***** AVAILABLE RECORDS *****
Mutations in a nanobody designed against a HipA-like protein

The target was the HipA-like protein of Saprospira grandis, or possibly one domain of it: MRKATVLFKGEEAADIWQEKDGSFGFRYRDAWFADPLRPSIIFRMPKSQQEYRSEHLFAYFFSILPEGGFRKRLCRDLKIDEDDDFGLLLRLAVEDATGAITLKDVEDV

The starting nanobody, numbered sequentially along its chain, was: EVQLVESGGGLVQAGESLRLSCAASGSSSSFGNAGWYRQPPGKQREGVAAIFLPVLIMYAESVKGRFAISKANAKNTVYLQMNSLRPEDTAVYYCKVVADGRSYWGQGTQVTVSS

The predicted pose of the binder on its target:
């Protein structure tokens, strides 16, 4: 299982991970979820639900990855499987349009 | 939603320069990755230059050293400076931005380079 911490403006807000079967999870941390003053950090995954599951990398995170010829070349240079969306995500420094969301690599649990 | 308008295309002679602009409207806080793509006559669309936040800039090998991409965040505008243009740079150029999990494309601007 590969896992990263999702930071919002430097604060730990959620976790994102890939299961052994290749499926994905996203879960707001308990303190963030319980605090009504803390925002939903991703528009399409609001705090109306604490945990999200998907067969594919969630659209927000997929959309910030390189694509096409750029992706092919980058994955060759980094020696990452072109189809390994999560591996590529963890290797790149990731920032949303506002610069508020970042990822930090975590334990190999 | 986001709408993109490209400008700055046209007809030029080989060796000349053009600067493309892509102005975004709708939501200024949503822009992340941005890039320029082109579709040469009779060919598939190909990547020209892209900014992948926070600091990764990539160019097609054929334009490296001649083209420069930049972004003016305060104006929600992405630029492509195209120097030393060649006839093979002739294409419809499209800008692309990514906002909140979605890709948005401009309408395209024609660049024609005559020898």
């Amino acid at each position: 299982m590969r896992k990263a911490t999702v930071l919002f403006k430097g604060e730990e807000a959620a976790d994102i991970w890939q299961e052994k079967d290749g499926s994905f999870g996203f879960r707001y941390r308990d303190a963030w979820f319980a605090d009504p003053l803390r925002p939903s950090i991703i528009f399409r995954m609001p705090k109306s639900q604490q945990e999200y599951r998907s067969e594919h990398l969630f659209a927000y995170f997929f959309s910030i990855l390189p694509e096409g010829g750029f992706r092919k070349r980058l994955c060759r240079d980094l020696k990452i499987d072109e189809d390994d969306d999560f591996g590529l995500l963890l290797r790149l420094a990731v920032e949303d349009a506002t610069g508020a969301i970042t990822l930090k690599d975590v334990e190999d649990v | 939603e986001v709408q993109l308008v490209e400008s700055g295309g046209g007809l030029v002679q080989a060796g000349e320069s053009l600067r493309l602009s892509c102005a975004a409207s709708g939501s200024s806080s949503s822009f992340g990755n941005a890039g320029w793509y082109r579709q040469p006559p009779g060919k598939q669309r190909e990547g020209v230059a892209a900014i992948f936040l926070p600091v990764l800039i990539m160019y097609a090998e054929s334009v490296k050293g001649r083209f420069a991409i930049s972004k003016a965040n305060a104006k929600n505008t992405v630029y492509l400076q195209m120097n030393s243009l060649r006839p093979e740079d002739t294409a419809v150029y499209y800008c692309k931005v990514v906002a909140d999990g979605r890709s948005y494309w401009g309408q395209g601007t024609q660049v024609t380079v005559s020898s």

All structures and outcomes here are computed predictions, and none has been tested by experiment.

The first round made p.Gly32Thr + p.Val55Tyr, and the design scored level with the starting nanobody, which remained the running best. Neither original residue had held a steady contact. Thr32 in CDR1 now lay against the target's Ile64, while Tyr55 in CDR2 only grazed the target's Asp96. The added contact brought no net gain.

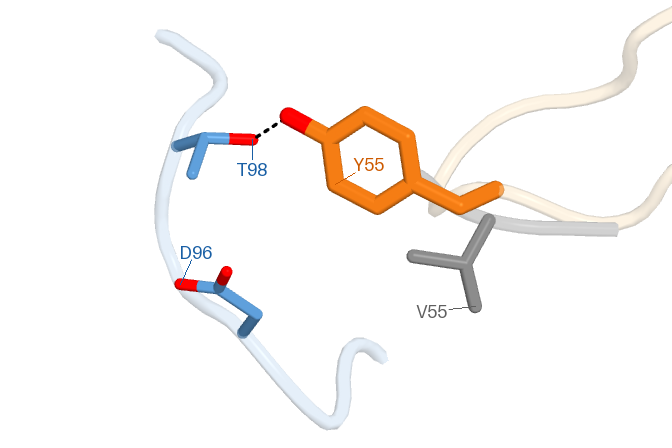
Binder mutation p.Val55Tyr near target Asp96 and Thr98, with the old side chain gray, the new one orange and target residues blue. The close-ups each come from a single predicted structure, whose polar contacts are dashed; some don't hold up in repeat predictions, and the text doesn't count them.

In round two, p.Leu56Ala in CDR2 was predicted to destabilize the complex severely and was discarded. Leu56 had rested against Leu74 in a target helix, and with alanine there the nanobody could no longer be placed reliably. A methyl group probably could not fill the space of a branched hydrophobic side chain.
*****
WHAT IS REQUIRED.
Every line above should be retyped exactly; the pictures do not belong in the copy.

YOUR RESPONSE.
Mutations in a nanobody designed against a HipA-like protein

The target was the HipA-like protein of Saprospira grandis, or possibly one domain of it: MRKATVLFKGEEAADIWQEKDGSFGFRYRDAWFADPLRPSIIFRMPKSQQEYRSEHLFAYFFSILPEGGFRKRLCRDLKIDEDDDFGLLLRLAVEDATGAITLKDVEDV

The starting nanobody, numbered sequentially along its chain, was: EVQLVESGGGLVQAGESLRLSCAASGSSSSFGNAGWYRQPPGKQREGVAAIFLPVLIMYAESVKGRFAISKANAKNTVYLQMNSLRPEDTAVYYCKVVADGRSYWGQGTQVTVSS

The predicted pose of the binder on its target:
């Protein structure tokens, strides 16, 4: 299982991970979820639900990855499987349009 | 939603320069990755230059050293400076931005380079 911490403006807000079967999870941390003053950090995954599951990398995170010829070349240079969306995500420094969301690599649990 | 308008295309002679602009409207806080793509006559669309936040800039090998991409965040505008243009740079150029999990494309601007 590969896992990263999702930071919002430097604060730990959620976790994102890939299961052994290749499926994905996203879960707001308990303190963030319980605090009504803390925002939903991703528009399409609001705090109306604490945990999200998907067969594919969630659209927000997929959309910030390189694509096409750029992706092919980058994955060759980094020696990452072109189809390994999560591996590529963890290797790149990731920032949303506002610069508020970042990822930090975590334990190999 | 986001709408993109490209400008700055046209007809030029080989060796000349053009600067493309892509102005975004709708939501200024949503822009992340941005890039320029082109579709040469009779060919598939190909990547020209892209900014992948926070600091990764990539160019097609054929334009490296001649083209420069930049972004003016305060104006929600992405630029492509195209120097030393060649006839093979002739294409419809499209800008692309990514906002909140979605890709948005401009309408395209024609660049024609005559020898």
């Amino acid at each position: 299982m590969r896992k990263a911490t999702v930071l919002f403006k430097g604060e730990e807000a959620a976790d994102i991970w890939q299961e052994k079967d290749g499926s994905f999870g996203f879960r707001y941390r308990d303190a963030w979820f319980a605090d009504p003053l803390r925002p939903s950090i991703i528009f399409r995954m609001p705090k109306s639900q604490q945990e999200y599951r998907s067969e594919h990398l969630f659209a927000y995170f997929f959309s910030i990855l390189p694509e096409g010829g750029f992706r092919k070349r980058l994955c060759r240079d980094l020696k990452i499987d072109e189809d390994d969306d999560f591996g590529l995500l963890l290797r790149l420094a990731v920032e949303d349009a506002t610069g508020a969301i970042t990822l930090k690599d975590v334990e190999d649990v | 939603e986001v709408q993109l308008v490209e400008s700055g295309g046209g007809l030029v002679q080989a060796g000349e320069s053009l600067r493309l602009s892509c102005a975004a409207s709708g939501s200024s806080s949503s822009f992340g990755n941005a890039g320029w793509y082109r579709q040469p006559p009779g060919k598939q669309r190909e990547g020209v230059a892209a900014i992948f936040l926070p600091v990764l800039i990539m160019y097609a090998e054929s334009v490296k050293g001649r083209f420069a991409i930049s972004k003016a965040n305060a104006k929600n505008t992405v630029y492509l400076q195209m120097n030393s243009l060649r006839p093979e740079d002739t294409a419809v150029y499209y800008c692309k931005v990514v906002a909140d999990g979605r890709s948005y494309w401009g309408q395209g601007t024609q660049v024609t380079v005559s020898s």

All structures and outcomes here are computed predictions, and none has been tested by experiment.

The first round made p.Gly32Thr + p.Val55Tyr, and the design scored level with the starting nanobody, which remained the running best. Neither original residue had held a steady contact. Thr32 in CDR1 now lay against the target's Ile64, while Tyr55 in CDR2 only grazed the target's Asp96. The added contact brought no net gain.

Binder mutation p.Val55Tyr near target Asp96 and Thr98, with the old side chain gray, the new one orange and target residues blue. The close-ups each come from a single predicted structure, whose polar contacts are dashed; some don't hold up in repeat predictions, and the text doesn't count them.

In round two, p.Leu56Ala in CDR2 was predicted to destabilize the complex severely and was discarded. Leu56 had rested against Leu74 in a target helix, and with alanine there the nanobody could no longer be placed reliably. A methyl group probably could not fill the space of a branched hydrophobic side chain.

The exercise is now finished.